Las dos me parecen palabras señuelo, palabras trampa. Yo no deseo la gloria, al menos lo que entendemos habitualmente por ‘gloria’, me parece la ambición más peligrosa. Pero me gusta la expresión ‘estar en la gloria’, un ratito, por ejemplo, cuando sé que los míos están bien, o escucho la risa de mi pareja, ahí, sí, ‘estoy en la gloria’. Y la felicidad… sólo espero reconocer y celebrar los instantes de felicidad que la vida me regale.

¿Qué ha aportado Rubén de Eguía, el protagonista?
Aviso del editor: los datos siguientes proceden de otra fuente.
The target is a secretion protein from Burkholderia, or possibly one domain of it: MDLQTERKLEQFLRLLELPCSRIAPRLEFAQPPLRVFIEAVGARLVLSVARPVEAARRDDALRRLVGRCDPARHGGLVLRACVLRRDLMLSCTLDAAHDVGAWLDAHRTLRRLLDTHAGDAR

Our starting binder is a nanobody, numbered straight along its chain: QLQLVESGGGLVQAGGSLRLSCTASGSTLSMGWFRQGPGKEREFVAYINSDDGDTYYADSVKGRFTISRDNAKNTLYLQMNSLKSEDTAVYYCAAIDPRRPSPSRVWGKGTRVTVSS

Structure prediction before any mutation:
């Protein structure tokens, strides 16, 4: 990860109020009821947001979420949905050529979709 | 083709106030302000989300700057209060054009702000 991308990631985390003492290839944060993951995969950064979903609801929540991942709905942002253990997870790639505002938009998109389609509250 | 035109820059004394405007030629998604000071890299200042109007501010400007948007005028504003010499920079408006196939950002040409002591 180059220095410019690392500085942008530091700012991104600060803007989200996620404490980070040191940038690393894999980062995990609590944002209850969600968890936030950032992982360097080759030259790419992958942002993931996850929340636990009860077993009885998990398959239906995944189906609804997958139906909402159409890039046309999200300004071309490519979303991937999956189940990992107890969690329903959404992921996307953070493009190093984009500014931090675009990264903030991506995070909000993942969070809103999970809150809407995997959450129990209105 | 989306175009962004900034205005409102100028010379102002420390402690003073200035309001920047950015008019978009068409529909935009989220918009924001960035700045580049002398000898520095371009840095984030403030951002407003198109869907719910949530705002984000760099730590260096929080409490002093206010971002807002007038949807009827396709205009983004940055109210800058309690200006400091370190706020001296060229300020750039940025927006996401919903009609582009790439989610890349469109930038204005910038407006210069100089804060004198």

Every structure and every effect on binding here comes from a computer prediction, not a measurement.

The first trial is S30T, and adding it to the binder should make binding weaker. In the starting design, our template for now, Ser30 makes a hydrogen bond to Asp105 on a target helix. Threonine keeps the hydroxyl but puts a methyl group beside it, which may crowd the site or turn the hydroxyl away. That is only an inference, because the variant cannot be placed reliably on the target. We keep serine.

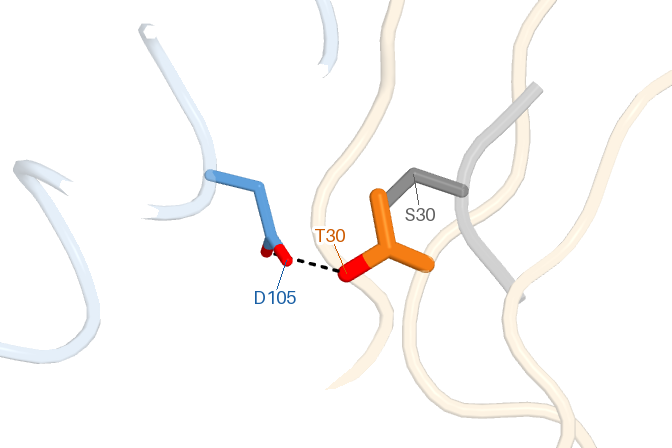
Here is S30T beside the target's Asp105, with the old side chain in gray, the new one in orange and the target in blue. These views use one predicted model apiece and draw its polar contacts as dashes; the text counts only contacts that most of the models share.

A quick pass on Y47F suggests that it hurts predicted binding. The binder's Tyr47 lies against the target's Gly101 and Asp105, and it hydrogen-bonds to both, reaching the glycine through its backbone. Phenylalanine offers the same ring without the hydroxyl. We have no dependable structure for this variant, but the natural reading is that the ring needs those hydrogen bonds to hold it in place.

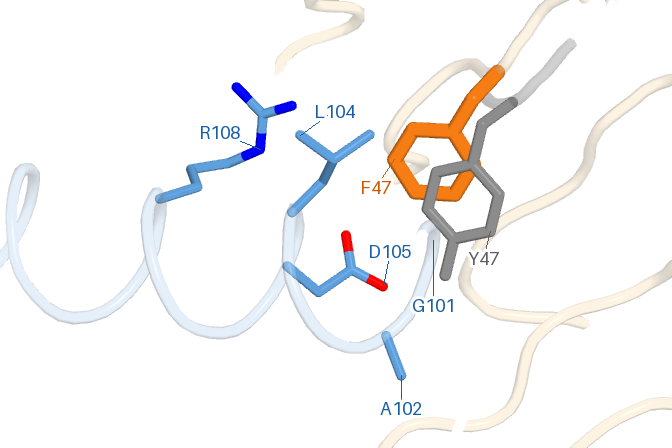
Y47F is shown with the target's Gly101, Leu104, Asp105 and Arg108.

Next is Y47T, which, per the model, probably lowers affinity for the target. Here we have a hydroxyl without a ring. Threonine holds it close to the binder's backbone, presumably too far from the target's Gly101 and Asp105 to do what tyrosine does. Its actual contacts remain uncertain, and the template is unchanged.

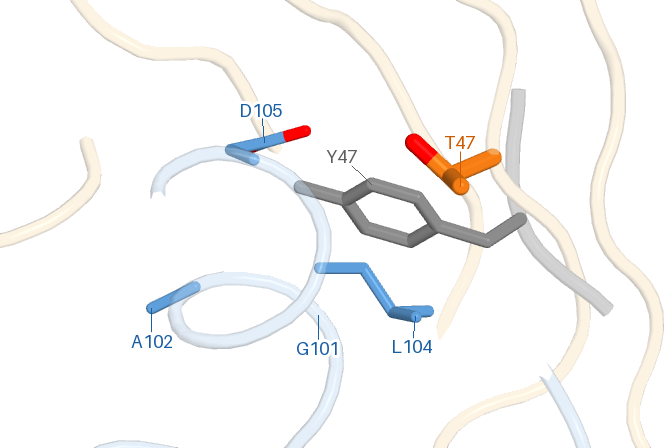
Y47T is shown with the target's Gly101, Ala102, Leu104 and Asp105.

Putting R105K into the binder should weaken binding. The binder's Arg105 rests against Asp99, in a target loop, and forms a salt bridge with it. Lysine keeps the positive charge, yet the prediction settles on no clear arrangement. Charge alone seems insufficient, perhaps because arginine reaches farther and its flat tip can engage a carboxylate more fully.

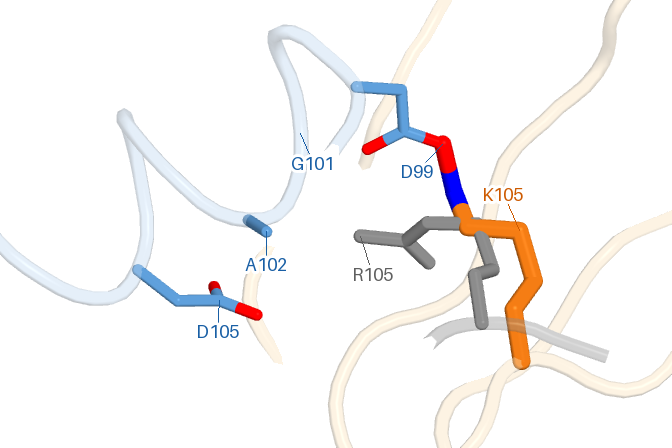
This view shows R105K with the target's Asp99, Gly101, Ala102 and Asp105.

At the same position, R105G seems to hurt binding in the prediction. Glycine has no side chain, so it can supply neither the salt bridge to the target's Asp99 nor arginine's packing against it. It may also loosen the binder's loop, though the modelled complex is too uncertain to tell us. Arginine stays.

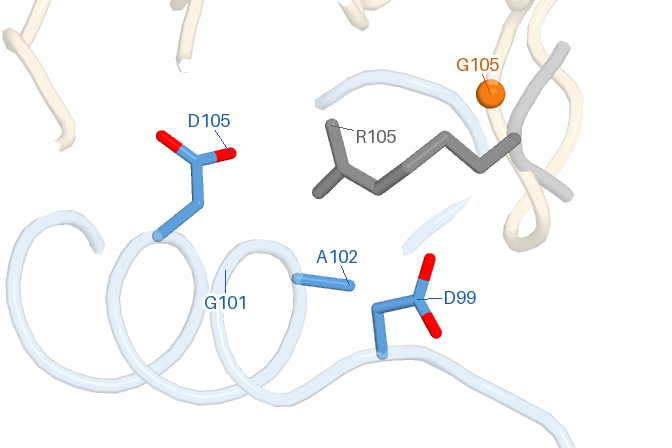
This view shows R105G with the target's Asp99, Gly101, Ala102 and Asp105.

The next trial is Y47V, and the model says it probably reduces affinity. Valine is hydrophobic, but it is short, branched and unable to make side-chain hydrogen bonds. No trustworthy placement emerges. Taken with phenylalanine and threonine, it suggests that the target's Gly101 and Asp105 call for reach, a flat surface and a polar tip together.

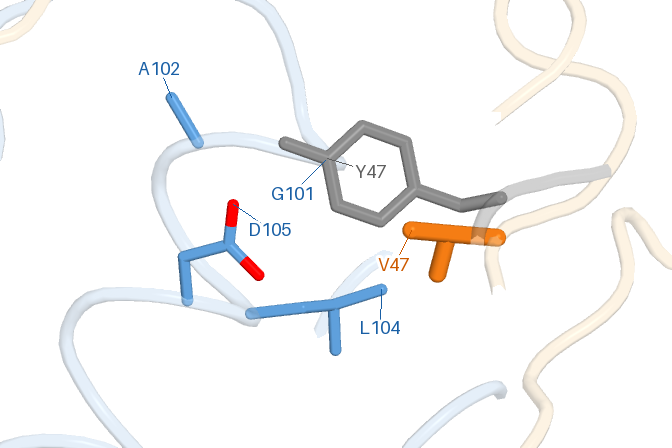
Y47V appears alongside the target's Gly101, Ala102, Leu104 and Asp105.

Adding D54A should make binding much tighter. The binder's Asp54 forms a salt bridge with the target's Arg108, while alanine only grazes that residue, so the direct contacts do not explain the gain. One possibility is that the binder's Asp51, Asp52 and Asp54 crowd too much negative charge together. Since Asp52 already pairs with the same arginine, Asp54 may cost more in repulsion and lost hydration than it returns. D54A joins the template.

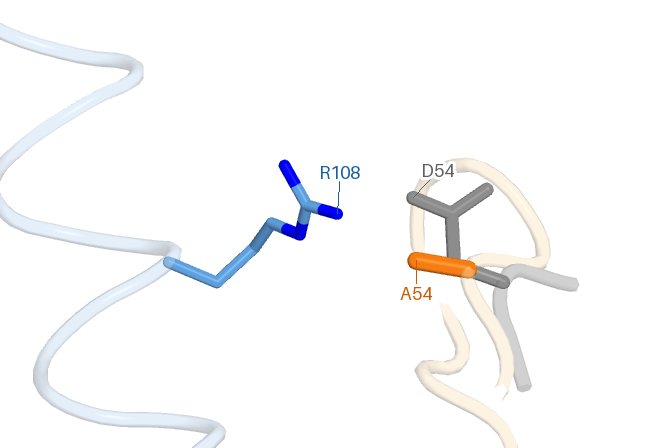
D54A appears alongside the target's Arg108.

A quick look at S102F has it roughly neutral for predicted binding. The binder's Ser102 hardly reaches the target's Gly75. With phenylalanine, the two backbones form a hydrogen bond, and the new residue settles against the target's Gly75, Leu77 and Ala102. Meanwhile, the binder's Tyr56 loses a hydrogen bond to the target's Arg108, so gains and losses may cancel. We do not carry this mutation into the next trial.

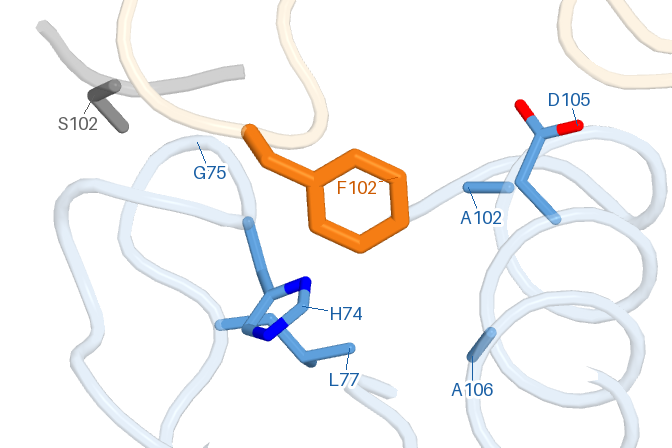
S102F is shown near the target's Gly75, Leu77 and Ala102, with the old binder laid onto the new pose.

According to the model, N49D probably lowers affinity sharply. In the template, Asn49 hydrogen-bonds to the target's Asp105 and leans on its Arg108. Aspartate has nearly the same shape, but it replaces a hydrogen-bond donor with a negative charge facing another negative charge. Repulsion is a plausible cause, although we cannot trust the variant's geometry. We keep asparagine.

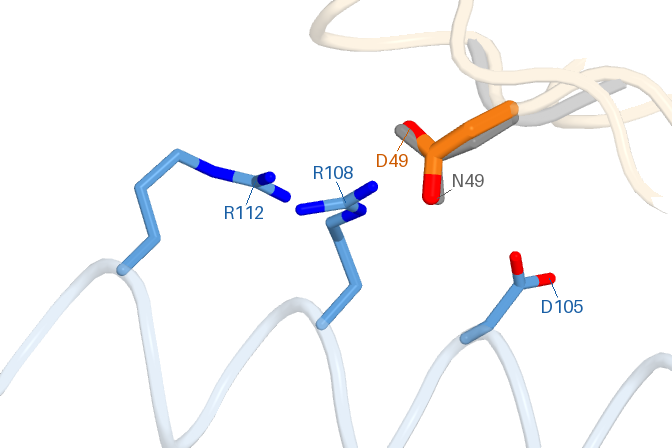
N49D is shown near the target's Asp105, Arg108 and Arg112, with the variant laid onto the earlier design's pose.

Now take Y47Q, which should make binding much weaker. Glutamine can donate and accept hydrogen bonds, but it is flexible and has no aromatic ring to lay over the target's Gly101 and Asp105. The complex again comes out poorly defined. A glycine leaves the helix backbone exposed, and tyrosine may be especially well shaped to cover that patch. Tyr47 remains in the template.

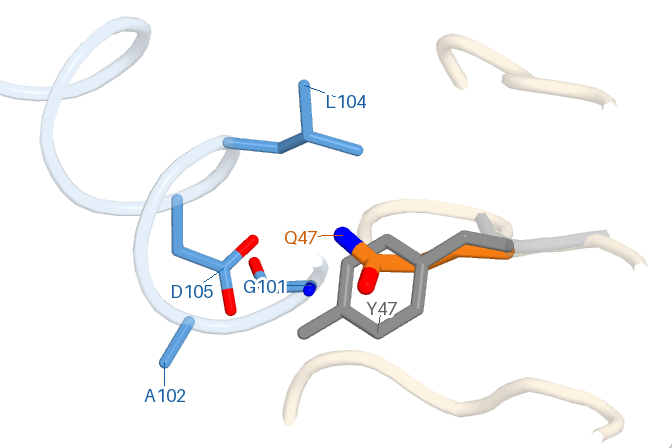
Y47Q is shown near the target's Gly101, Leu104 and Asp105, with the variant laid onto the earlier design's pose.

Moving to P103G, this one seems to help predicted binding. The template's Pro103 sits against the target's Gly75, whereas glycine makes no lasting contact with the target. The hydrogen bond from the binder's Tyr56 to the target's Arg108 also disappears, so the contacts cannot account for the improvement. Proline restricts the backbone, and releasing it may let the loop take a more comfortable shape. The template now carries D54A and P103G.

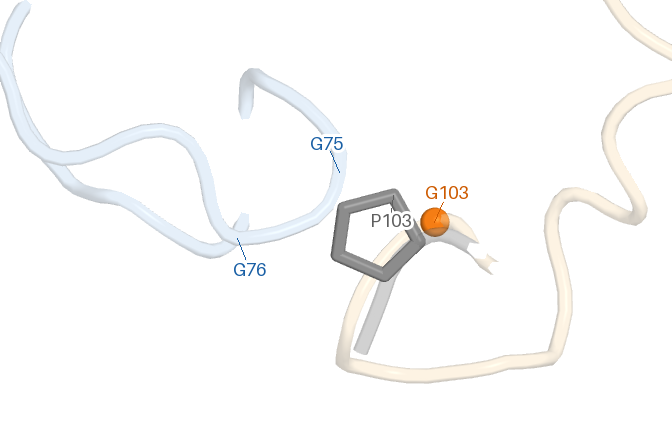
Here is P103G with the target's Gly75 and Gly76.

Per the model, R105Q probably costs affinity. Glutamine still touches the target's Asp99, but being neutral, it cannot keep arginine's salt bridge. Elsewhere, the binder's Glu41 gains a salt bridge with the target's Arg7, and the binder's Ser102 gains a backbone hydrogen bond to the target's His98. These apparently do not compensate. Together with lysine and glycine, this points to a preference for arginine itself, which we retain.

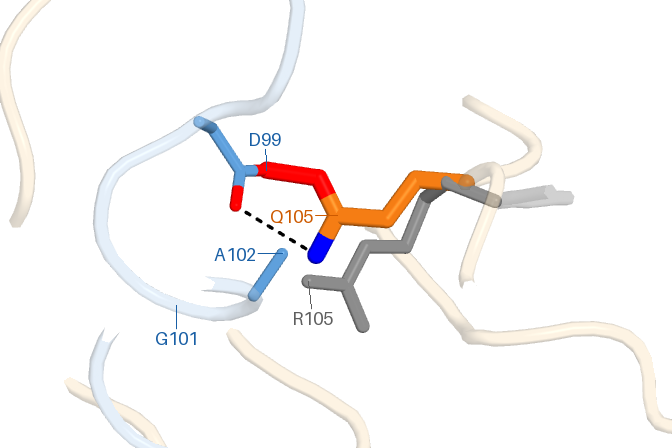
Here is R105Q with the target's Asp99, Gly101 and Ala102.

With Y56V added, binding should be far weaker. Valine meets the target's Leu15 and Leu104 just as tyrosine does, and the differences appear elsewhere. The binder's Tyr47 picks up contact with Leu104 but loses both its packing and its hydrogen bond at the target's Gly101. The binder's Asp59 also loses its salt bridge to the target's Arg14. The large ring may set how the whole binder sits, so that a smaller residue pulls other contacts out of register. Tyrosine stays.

Rubén es el mejor Patroclo que he podido encontrar. Durante los ensayos me hizo preguntas que yo creí ingenuas, y el ingenuo era yo, porque cada uno de sus requerimientos le llevaba a una comprensión honda e íntima del personaje. Las últimas versiones del texto están afinadas al calor de sus apuntes. Enorme, espléndido actor. Ha trabajado ya en varias ocasiones con Albertí, uno de los mejores directores de nuestro país, y eso se percibe en la escena.

¿Qué ha cambiado en tu vida desde el Premio Nacional?

Me permitió escribir con más tranquilidad. Formas parte de una nómina de mujeres y de hombres a los que admiras, y ves tú nombre allí y es imposible no emocionarse. Pero sigo teniendo las mismas dificultades para estrenar. Hace tres años que no tengo una producción que nazca en mi ciudad, Madrid. Las obras que se han visto, y doy las gracias, son producciones de otras regiones.

La gran obra que te gustaría hacer antes de morir

Como no sé cuándo voy a morir, intento que cada obra que escribo sea esa obra.